Easy, too, because his spending spree this summer has mostly involved priorities — fossil-fuel infrastructure, defence — that don’t tend to invite noisy criticism from fiscally conservative chattering classes in the same way as social investments. And it’s broadly been in line with a national appetite for spending to bolster economic sovereignty and national unity, and to decrease reliance on the United States.
But there’s too much at stake, in the bets he’s placing on the country’s future, for the just-trust-me style in which he’s rolled out recent announcements.
If you’re looking for warning signs along those lines, there could scarcely be a better example than what we’ve thus far learned — and not learned — about plans around a new west-coast oil pipeline.
It requires some chutzpah to abruptly pivot from backing a project of this scale if it’s privately funded to partnering with the government of Alberta to pay for almost the whole thing, without forthrightly explaining why the calculus has changed.
It takes even more to provide no federal estimates for what this will cost (seemingly about $20 billion for each government, based on what Alberta had to say), nor a serious explanation for the business case.

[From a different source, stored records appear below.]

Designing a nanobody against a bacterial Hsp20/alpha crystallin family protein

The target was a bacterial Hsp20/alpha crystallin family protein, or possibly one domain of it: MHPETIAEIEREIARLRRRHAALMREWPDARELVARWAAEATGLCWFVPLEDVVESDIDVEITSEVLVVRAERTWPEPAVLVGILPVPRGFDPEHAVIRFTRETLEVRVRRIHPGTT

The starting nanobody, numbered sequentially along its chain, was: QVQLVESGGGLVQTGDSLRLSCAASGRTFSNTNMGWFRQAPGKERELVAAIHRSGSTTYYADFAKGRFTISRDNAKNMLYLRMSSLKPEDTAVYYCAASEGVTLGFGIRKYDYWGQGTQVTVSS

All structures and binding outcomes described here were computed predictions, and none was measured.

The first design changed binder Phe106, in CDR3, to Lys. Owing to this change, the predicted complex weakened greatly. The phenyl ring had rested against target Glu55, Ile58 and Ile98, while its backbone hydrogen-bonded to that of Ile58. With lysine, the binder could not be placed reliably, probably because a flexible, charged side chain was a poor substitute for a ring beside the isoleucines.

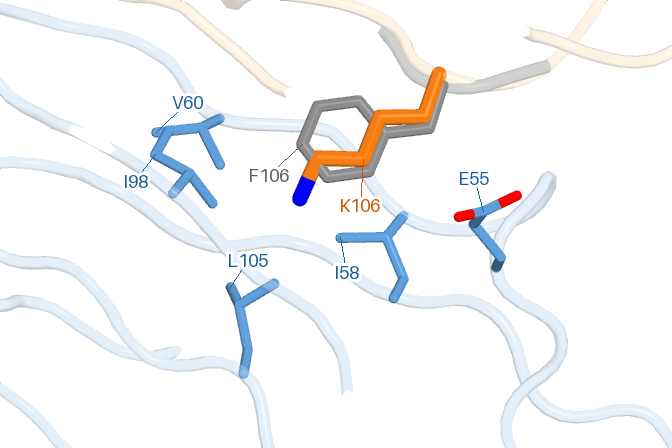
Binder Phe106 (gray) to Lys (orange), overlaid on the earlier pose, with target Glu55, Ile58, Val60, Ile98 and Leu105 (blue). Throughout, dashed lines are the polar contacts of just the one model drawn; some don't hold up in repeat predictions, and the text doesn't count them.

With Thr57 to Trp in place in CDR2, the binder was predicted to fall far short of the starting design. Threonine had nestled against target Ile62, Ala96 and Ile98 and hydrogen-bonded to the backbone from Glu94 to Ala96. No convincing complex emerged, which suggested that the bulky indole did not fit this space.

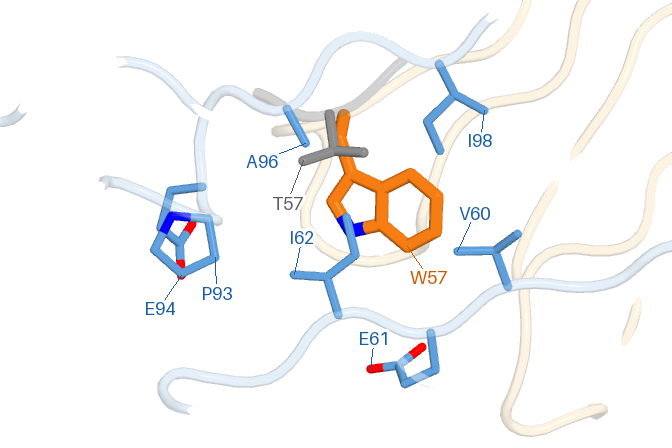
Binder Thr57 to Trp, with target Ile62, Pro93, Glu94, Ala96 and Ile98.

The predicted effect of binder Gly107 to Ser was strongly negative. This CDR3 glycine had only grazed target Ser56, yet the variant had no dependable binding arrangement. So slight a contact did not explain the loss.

Read the announcement, and you’ll find some almost comically inflated economic benefits claims, like “up to 140,000 jobs” being created during construction and operation. What you won’t find is, say, what gives Carney confidence that there will be enough new oil-sands production to fill the pipeline’s capacity of one million barrels daily.
Nor will you find any detail whatsoever, in the announcement or since, about a passingly mentioned agreement between the two governments and the oil-sands giants to advance the Pathways series of carbon-capture investments that Carney has maintained is a pipeline prerequisite. So we’re left to wonder, for now, whether (atop capital subsidies for Pathways to which Ottawa has already committed) taxpayers are taking on roughly $15 billion in revenue risks that the companies have to this point signaled they want no part of.
Then there’s the roughly $20 billion in spending commitments to B.C. (an estimate that again came more from the province than the feds) to get Premier David Eby to go along with the new pipeline through his province’s south.
Some of those promises, notably $10 billion for upgrades to the Roberts Bank port that vastly exceeds previous estimates of what’s needed there, are at least somewhat tied to the pipeline plan. Others, like $3.5 billion for a northern power-transmission line or $500 million toward a copper mine or $630 million for child care, bear no direct relation. None had the detail that might have been expected, had they not all been lumped together concurrent with the pipeline announcement with Danielle Smith.
It was almost as though the aim was to reach as high a dollar figure as possible in a single day, which wouldn’t be entirely out of keeping with how Carney is approaching other targets as well.
We’ve belatedly reached a near-unanimous national consensus to spend more on our military after decades of neglect. But normally, that would start from a position of need, with an aim to address shortcomings — in personnel and pay, facilities, equipment — as efficiently as possible.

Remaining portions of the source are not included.